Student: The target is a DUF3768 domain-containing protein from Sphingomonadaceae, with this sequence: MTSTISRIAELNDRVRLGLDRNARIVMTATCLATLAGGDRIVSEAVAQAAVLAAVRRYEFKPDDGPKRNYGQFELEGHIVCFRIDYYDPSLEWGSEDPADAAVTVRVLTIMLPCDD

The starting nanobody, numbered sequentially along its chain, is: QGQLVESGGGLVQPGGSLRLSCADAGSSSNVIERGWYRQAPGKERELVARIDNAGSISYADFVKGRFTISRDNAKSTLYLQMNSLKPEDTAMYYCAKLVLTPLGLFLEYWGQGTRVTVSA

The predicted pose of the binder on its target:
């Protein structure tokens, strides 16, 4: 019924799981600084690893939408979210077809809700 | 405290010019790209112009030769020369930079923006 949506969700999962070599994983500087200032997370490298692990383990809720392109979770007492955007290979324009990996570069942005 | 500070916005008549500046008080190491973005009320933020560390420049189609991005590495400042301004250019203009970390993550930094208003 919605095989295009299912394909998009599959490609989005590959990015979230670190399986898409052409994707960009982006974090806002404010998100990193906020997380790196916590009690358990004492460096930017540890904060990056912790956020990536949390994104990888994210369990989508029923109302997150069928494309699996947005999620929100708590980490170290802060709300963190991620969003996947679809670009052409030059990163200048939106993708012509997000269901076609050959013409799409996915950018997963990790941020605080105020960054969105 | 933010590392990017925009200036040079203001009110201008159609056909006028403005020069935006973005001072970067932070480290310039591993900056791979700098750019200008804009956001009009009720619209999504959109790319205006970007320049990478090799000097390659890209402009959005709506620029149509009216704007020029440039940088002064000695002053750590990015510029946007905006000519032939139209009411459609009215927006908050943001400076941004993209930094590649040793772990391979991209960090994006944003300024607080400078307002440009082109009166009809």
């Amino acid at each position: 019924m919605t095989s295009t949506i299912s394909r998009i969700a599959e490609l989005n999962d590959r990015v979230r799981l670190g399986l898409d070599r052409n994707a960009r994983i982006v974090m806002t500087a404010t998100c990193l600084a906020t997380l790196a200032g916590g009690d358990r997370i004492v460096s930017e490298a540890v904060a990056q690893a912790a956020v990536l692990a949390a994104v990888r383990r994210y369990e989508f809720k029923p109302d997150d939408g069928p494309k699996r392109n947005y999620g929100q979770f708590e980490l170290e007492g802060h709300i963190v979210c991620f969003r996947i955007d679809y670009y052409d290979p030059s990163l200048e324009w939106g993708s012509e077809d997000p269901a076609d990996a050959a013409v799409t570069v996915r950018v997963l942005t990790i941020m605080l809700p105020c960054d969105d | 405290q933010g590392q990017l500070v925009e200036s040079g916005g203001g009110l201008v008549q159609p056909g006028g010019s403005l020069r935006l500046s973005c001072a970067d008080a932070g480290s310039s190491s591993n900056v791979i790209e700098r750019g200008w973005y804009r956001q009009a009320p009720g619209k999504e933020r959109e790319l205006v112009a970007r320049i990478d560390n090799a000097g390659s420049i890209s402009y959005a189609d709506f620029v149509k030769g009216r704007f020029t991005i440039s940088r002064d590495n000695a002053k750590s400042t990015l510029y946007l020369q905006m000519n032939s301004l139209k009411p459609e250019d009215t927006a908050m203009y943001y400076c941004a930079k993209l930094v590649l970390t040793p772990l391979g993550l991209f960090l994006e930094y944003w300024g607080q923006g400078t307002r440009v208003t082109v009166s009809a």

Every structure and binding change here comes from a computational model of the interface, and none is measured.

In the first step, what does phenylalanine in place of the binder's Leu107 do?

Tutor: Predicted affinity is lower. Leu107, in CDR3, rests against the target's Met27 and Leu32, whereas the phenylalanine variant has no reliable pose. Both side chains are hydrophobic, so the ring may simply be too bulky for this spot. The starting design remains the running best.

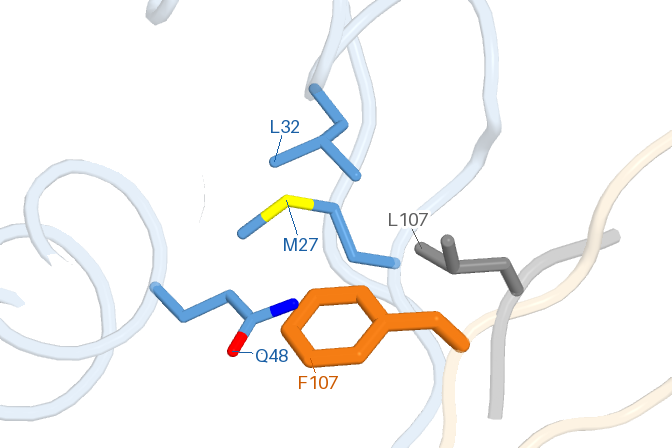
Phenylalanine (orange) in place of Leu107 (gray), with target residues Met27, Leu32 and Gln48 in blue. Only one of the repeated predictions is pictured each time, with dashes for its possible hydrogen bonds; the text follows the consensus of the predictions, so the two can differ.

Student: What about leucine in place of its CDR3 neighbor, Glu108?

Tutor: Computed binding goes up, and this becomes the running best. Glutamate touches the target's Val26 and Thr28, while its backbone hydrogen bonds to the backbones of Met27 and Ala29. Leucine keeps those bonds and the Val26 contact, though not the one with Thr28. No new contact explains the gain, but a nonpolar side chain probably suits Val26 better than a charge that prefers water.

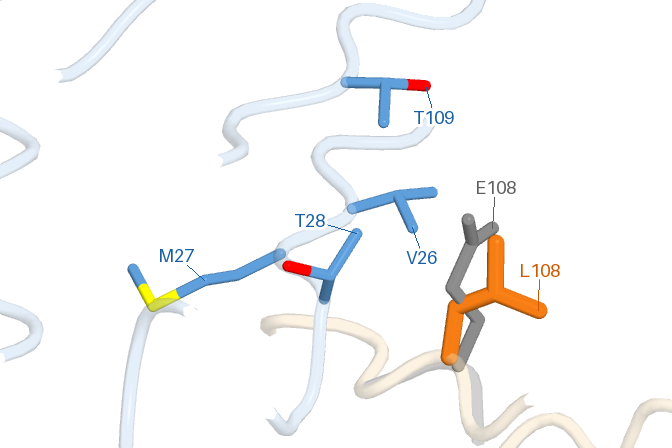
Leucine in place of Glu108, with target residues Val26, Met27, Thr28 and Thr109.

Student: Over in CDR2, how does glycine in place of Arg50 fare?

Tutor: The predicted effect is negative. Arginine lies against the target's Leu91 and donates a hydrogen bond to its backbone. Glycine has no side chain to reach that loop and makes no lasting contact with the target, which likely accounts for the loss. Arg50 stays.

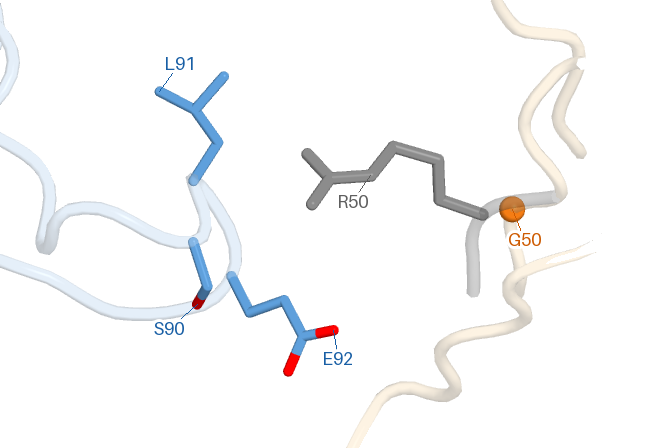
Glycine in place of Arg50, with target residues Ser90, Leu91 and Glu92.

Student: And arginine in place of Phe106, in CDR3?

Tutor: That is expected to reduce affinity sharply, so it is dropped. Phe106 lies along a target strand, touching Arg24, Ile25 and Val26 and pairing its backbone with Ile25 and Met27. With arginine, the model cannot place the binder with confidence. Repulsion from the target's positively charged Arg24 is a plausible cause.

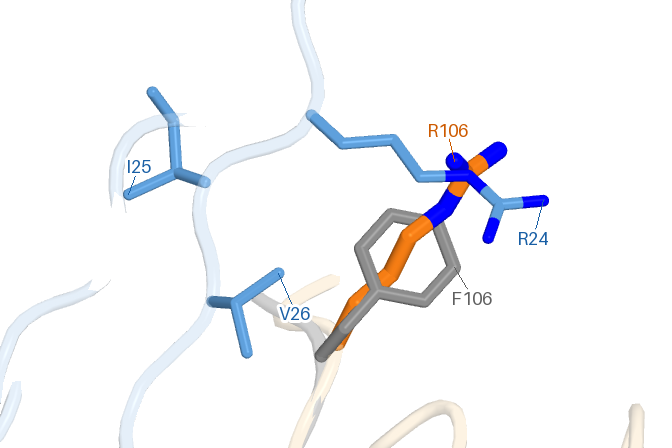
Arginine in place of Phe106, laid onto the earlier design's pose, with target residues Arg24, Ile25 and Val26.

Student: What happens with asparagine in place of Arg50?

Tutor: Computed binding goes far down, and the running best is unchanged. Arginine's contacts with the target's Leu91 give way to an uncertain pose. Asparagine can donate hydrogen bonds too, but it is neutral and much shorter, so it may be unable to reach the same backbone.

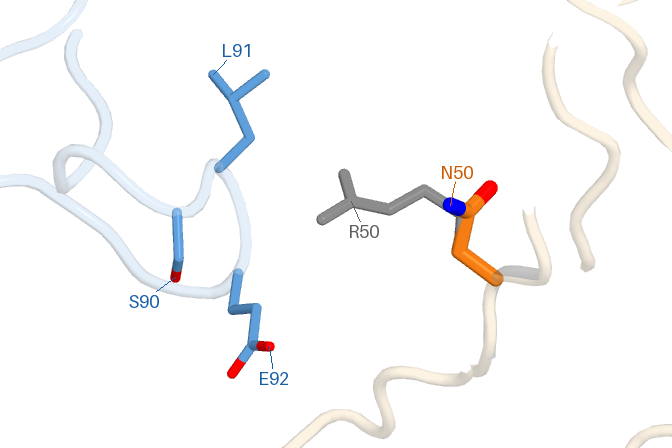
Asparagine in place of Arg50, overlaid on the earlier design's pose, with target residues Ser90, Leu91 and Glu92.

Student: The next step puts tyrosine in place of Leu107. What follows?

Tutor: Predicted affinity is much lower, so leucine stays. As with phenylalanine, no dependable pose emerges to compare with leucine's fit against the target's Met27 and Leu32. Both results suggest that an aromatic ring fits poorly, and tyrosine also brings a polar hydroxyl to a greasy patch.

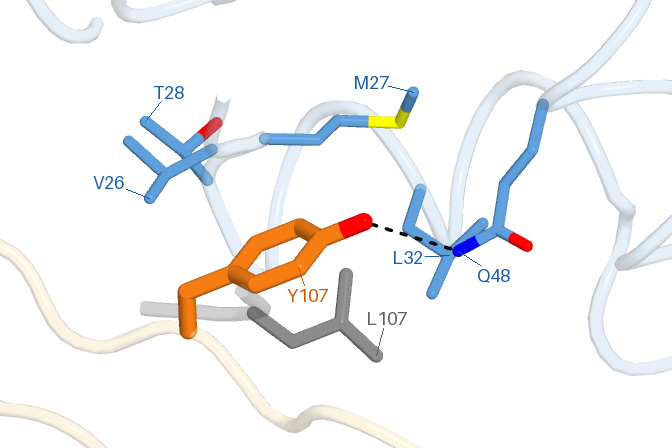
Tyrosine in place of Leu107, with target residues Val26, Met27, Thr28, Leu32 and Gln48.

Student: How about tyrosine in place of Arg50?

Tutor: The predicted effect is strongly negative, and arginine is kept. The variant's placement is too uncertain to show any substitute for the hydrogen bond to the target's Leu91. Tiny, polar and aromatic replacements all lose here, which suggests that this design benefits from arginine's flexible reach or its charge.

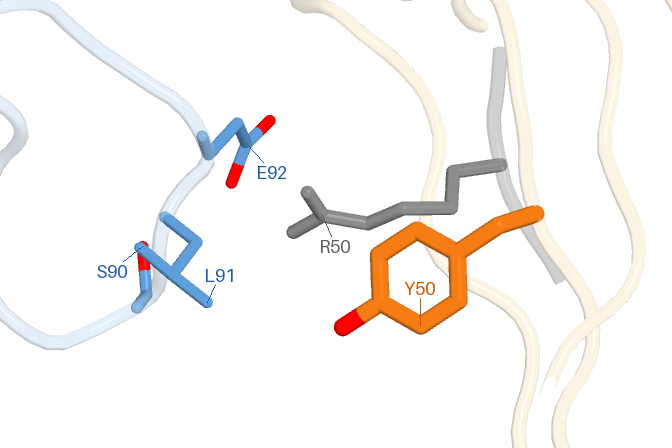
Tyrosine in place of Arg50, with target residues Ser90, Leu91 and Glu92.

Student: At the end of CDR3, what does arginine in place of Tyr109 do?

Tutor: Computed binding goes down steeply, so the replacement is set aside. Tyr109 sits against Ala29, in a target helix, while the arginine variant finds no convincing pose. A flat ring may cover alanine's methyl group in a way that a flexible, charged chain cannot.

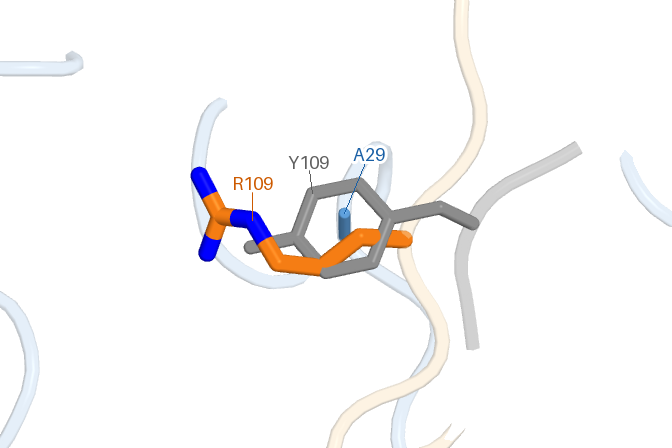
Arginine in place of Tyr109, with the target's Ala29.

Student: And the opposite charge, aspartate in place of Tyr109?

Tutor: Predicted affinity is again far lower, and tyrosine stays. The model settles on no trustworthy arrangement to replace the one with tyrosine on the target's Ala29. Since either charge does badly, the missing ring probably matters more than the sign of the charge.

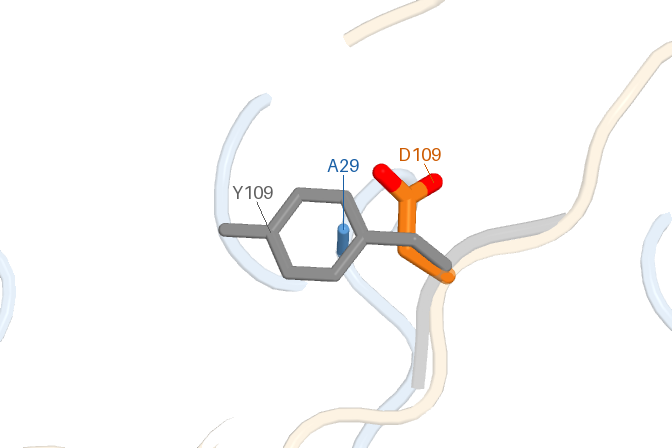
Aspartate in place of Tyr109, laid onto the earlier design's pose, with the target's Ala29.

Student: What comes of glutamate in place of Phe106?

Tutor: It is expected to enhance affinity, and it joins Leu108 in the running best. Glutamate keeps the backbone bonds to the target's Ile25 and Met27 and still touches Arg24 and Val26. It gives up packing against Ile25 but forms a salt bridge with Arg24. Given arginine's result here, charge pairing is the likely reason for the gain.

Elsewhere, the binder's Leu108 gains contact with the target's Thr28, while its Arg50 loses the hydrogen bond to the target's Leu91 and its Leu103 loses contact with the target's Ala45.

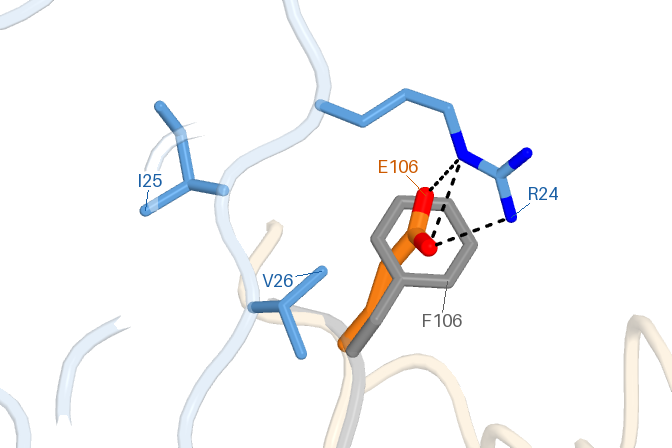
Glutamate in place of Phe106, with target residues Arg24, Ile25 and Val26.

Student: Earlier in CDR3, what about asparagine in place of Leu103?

-- Problem to solve --
Return all lines in the data that include the word "Computed".

-- Response to the exercise --
Tutor: Computed binding goes up, and this becomes the running best. Glutamate touches the target's Val26 and Thr28, while its backbone hydrogen bonds to the backbones of Met27 and Ala29. Leucine keeps those bonds and the Val26 contact, though not the one with Thr28. No new contact explains the gain, but a nonpolar side chain probably suits Val26 better than a charge that prefers water.
Tutor: Computed binding goes far down, and the running best is unchanged. Arginine's contacts with the target's Leu91 give way to an uncertain pose. Asparagine can donate hydrogen bonds too, but it is neutral and much shorter, so it may be unable to reach the same backbone.
Tutor: Computed binding goes down steeply, so the replacement is set aside. Tyr109 sits against Ala29, in a target helix, while the arginine variant finds no convincing pose. A flat ring may cover alanine's methyl group in a way that a flexible, charged chain cannot.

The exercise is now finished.